Here’s a helpful map:
The word “Sundadont” refers to “Sundaland“, which is the part of Indonesia that was above water and connected to the mainland back during the last ice age. Getting to Indonesia was therefore potentially quite simple for ancient people, since they could just walk there; getting to Papua New Guinea and Australia was much more difficult, since deep water lay between them. WestHunter has an interesting post on the subject.
However, on the subject of Native American teeth, the Wikipedia notes:
“Rebecca Haydenblit of the Hominid Evolutionary Biology Research Group at Cambridge University did a study on the dentition of four pre-Columbian Mesoamerican populations and compared their data to “other Mongoloid populations”. She found that “Tlatilco“, “Cuicuilco“, “Monte Albán” and “Cholula” populations followed an overall “Sundadont” dental pattern “characteristic of Southeast Asia” rather than a “Sinodont” dental pattern “characteristic of Northeast Asia”.“
As we discussed previously, it looks like Melanesians may have been the first folks to reach the Americas, but were later conquered and largely wiped out by a wave of “East Asian”-like invaders.

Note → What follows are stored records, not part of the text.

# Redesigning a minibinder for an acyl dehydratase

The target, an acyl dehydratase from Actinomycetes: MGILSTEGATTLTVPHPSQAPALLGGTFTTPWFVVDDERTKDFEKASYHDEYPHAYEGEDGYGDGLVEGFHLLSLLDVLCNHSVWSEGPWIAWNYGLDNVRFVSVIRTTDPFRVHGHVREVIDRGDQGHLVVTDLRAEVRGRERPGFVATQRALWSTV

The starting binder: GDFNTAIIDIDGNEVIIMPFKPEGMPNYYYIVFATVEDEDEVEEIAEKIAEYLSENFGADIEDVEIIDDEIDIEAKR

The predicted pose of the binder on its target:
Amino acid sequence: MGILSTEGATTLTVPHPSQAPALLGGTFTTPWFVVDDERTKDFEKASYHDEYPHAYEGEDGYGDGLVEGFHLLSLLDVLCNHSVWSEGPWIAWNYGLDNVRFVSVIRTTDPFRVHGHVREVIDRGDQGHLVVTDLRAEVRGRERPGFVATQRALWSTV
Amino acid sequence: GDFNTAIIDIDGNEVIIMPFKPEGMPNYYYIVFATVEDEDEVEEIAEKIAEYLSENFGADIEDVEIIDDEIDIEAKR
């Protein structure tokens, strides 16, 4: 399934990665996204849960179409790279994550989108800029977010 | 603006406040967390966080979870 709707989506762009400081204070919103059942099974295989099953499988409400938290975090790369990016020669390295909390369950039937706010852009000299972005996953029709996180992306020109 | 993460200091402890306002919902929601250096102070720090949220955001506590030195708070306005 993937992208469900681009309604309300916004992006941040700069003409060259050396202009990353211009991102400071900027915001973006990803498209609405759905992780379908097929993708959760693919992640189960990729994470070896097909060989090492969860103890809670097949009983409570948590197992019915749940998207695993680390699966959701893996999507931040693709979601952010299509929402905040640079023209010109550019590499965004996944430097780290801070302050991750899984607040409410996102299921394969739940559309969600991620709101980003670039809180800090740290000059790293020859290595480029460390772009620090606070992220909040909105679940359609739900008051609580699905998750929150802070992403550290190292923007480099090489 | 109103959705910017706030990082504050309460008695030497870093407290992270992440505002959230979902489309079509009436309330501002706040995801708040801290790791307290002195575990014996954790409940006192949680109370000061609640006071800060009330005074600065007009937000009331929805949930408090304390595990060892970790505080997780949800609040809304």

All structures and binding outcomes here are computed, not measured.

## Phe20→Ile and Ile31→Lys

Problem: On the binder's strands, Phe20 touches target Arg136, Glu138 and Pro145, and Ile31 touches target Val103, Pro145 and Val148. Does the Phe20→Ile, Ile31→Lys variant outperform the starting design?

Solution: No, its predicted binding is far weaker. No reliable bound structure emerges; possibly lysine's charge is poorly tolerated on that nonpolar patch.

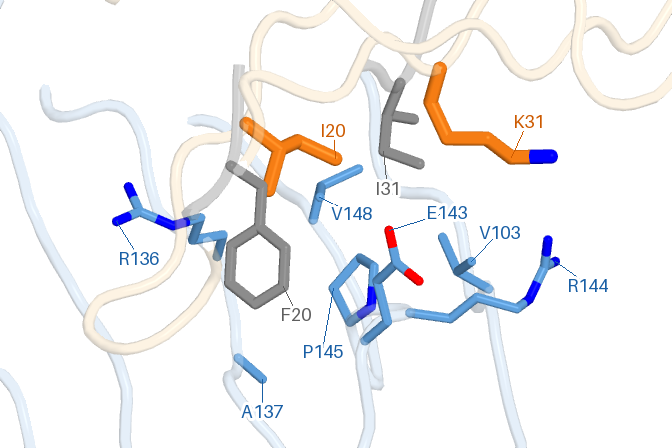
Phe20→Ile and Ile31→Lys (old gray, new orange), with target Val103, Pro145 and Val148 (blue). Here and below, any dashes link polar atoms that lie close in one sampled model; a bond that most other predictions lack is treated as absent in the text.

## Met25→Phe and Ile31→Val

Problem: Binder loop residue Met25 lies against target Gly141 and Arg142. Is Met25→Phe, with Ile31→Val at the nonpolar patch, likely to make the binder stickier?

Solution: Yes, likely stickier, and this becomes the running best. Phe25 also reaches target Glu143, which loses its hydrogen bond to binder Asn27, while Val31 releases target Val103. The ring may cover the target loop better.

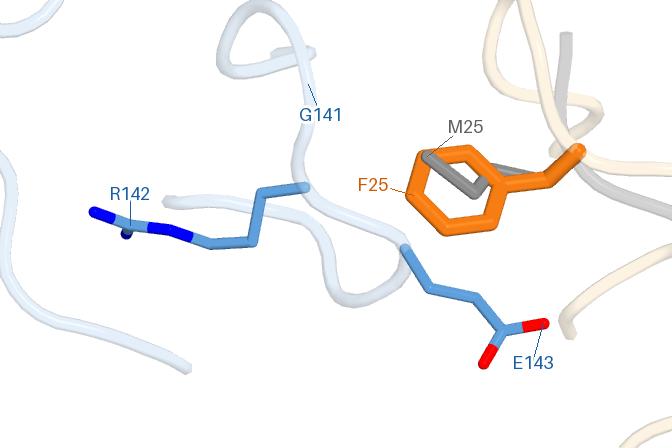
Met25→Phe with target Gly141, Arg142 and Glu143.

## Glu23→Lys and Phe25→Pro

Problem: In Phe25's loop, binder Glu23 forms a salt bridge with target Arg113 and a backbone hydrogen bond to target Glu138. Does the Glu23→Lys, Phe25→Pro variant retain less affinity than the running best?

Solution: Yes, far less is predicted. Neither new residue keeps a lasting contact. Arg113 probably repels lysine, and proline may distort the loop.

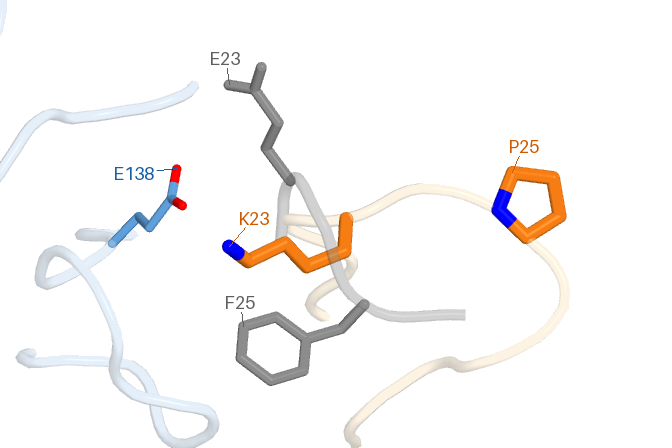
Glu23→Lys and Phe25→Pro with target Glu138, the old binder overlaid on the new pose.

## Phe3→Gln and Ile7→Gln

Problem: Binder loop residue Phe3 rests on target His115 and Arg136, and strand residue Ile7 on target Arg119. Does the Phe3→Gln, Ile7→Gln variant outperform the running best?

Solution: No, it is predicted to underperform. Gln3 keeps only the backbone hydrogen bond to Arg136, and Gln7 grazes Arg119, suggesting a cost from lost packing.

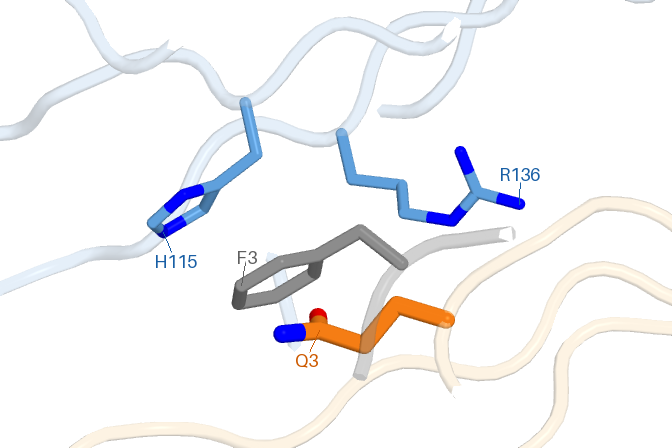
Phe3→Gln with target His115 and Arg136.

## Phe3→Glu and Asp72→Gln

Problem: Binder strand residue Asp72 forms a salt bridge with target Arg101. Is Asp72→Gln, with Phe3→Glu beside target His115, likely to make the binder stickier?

Taken together, all of the evidence is still kind of scanty, but points to the possibility of a Melanesian-derived group that spread across south Asia, made it into Tibet and the Andaman Islands, walked into Indonesia, and then split up, with one branch heading up the coast to Taiwan, Okinawa, Japan, and perhaps across the Bering Strait and down to Brazil, while another group headed out to Australia.
Later, the ancestors of today’s east Asians moved into the area, largely displacing or wiping out the original population, except in the hardest places to reach, like Tibet, the Andaman Islands, Papua New Guinea, the Amazon Rainforest, and Hokkaido–the fringe.
Each group, of course, has gone its own way; the Ainu, for example, have mixed with the nearby Japanese and Siberian cultures, and adapted over time to their particular climate, resulting in their own, unique culture.